Yale University and some of its employees have agreed to settle a class-action lawsuit over its employee wellness program for $1.29 million, subject to court approval. Kwesell v. Yale University alleged that Yale’s Health Expectations Program violated federal statutes because it required employees and their spouses to either participate in its wellness program or pay a weekly opt-out fee.
“We designed the Health Expectations Program with our union partners and the advice of health care and legal experts,” said Stephanie Spangler, vice provost for health affairs and academic integrity. “Nevertheless, we feel it is best to resolve what would have been expensive litigation and move forward. Our relationship with our employees is an important priority.”

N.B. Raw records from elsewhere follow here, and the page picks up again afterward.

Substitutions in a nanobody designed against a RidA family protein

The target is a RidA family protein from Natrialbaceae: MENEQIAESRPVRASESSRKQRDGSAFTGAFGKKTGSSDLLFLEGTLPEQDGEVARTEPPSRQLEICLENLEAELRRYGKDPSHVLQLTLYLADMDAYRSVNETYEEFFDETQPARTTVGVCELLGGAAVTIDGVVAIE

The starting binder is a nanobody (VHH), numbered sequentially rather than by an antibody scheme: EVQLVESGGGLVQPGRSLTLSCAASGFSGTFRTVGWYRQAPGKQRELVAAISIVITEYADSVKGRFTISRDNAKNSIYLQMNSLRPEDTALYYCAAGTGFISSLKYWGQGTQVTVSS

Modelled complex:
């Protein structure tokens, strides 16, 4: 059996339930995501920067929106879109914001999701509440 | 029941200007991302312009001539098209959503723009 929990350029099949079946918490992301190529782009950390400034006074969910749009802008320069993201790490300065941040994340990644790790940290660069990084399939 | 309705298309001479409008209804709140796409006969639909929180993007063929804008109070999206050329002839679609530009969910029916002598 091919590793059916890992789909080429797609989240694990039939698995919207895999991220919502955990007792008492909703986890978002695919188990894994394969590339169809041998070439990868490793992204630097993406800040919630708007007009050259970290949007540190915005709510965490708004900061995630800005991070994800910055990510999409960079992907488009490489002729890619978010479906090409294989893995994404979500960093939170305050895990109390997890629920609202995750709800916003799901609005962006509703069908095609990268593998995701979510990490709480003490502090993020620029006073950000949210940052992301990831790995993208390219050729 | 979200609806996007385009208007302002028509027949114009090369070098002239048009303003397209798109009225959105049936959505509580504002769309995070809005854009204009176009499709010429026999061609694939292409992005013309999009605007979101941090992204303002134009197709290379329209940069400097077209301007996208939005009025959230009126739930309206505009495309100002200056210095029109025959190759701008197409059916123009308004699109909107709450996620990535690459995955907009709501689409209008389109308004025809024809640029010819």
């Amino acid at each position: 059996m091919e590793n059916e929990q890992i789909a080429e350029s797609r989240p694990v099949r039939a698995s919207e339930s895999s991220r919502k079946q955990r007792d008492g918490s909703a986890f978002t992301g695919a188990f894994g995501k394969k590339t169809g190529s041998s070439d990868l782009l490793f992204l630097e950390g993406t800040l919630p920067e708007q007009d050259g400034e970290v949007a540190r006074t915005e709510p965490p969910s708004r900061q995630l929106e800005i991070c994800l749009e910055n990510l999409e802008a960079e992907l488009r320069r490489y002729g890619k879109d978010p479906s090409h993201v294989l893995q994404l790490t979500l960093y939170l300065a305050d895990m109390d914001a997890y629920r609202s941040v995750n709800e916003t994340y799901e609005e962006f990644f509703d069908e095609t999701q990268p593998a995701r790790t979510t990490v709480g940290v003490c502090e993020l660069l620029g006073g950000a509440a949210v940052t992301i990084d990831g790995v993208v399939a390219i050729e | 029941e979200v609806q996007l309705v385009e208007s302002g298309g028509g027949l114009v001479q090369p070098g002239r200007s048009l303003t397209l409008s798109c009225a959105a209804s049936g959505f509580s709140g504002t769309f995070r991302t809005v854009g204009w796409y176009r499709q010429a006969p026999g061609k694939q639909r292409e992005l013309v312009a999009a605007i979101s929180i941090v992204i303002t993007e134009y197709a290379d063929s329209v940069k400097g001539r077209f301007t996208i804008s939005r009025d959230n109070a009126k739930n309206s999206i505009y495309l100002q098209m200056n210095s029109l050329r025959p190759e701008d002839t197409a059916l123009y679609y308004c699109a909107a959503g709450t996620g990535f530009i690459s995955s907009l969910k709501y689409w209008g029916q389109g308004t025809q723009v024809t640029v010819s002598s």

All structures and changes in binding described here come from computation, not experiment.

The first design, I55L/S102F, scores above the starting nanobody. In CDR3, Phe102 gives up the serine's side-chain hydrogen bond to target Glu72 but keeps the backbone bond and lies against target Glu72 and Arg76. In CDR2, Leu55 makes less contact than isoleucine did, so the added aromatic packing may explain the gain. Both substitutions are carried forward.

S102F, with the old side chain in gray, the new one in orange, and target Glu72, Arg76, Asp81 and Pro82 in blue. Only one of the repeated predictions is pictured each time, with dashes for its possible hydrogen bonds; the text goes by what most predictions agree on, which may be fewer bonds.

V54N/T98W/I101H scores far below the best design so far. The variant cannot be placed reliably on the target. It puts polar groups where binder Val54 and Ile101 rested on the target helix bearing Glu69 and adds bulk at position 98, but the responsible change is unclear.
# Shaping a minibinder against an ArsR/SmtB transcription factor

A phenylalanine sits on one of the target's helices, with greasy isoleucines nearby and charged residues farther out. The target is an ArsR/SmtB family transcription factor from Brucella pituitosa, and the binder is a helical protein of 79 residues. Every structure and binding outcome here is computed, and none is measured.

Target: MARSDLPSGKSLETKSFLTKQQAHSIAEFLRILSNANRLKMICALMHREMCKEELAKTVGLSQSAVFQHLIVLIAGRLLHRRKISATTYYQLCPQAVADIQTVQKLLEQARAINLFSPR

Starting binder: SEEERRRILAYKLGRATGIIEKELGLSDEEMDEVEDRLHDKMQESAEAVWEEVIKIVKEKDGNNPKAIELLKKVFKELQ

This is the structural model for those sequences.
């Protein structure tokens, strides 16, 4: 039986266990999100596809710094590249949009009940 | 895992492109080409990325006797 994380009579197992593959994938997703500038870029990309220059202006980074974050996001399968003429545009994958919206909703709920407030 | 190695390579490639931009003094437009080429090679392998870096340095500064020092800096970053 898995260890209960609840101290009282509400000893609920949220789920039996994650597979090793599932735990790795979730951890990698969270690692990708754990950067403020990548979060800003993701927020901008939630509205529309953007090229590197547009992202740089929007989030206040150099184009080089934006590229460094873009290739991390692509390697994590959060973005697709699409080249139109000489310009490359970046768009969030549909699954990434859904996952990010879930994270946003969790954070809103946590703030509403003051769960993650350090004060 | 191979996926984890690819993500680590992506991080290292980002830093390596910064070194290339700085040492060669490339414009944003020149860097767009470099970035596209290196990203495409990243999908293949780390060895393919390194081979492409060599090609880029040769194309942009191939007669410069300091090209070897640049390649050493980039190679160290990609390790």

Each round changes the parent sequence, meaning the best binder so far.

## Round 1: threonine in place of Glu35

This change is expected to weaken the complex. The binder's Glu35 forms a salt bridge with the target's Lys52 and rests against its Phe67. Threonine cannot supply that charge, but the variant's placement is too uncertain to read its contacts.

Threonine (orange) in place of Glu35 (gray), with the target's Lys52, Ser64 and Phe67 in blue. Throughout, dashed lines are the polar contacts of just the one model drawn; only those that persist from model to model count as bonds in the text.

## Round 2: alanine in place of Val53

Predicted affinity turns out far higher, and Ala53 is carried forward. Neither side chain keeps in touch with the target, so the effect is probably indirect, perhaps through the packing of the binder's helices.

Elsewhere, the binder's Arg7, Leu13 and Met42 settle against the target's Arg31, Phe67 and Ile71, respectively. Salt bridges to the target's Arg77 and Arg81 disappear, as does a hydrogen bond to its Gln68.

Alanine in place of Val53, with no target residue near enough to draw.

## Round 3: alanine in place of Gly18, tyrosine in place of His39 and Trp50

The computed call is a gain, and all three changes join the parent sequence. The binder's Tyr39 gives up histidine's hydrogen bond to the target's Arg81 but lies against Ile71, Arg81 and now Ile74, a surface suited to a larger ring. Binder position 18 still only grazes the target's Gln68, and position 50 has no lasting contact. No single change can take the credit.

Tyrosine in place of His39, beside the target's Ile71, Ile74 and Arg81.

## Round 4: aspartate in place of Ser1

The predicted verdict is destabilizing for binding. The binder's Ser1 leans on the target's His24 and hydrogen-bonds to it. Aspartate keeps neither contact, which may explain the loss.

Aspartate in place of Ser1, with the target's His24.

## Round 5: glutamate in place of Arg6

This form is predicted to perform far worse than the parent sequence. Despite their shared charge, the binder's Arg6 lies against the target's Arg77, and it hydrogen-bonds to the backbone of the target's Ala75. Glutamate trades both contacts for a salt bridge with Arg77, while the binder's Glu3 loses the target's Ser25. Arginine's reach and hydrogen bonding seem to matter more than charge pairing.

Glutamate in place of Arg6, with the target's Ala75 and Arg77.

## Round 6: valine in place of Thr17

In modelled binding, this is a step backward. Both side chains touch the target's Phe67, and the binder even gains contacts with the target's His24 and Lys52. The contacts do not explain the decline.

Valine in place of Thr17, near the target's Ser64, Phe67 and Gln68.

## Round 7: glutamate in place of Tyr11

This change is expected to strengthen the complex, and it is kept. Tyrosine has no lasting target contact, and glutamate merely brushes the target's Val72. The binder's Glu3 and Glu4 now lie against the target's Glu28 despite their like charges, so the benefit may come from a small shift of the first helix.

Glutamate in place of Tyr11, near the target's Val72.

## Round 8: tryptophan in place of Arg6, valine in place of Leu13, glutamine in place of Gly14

Related: Employee wellness programs and compliance: What to know right now
Yale implemented the program as part of a collective bargaining agreement with two of its unions, under which most union employees paid no premium for their health plan coverage. About 6,000 union employees and their spouses were required to either share their private medical information with their employer or pay a fine. By charging some employees $1,300 annually if they did not participate, the suit alleged that Yale violated both the Americans with Disabilities Act and the Genetic Information Nondiscrimination Act.
Under the settlement agreement, Yale will cease collection of opt-out fees for four years and change its practices regarding the transfer of health data in connection with the program. The settlement will be distributed among employees subjected to the program and pay plaintiffs’ attorneys’ fees and costs.
The AARP filed the lawsuit on behalf of Yale employees in 2019.
“This is a particularly important issue for older workers, who are more likely to have disabilities and medical conditions — such as diabetes, heart disease and cancer — that are at risk of being revealed by wellness questionnaires and exams,” AARP Foundation President Lisa Marsh Ryerson said at the time.
The foundation was pleased with the settlement.
“We believe participating in a wellness program should be entirely voluntary, with no element of coercion, financial or otherwise,” said William Alvarado Rivera, senior vice president for litigation.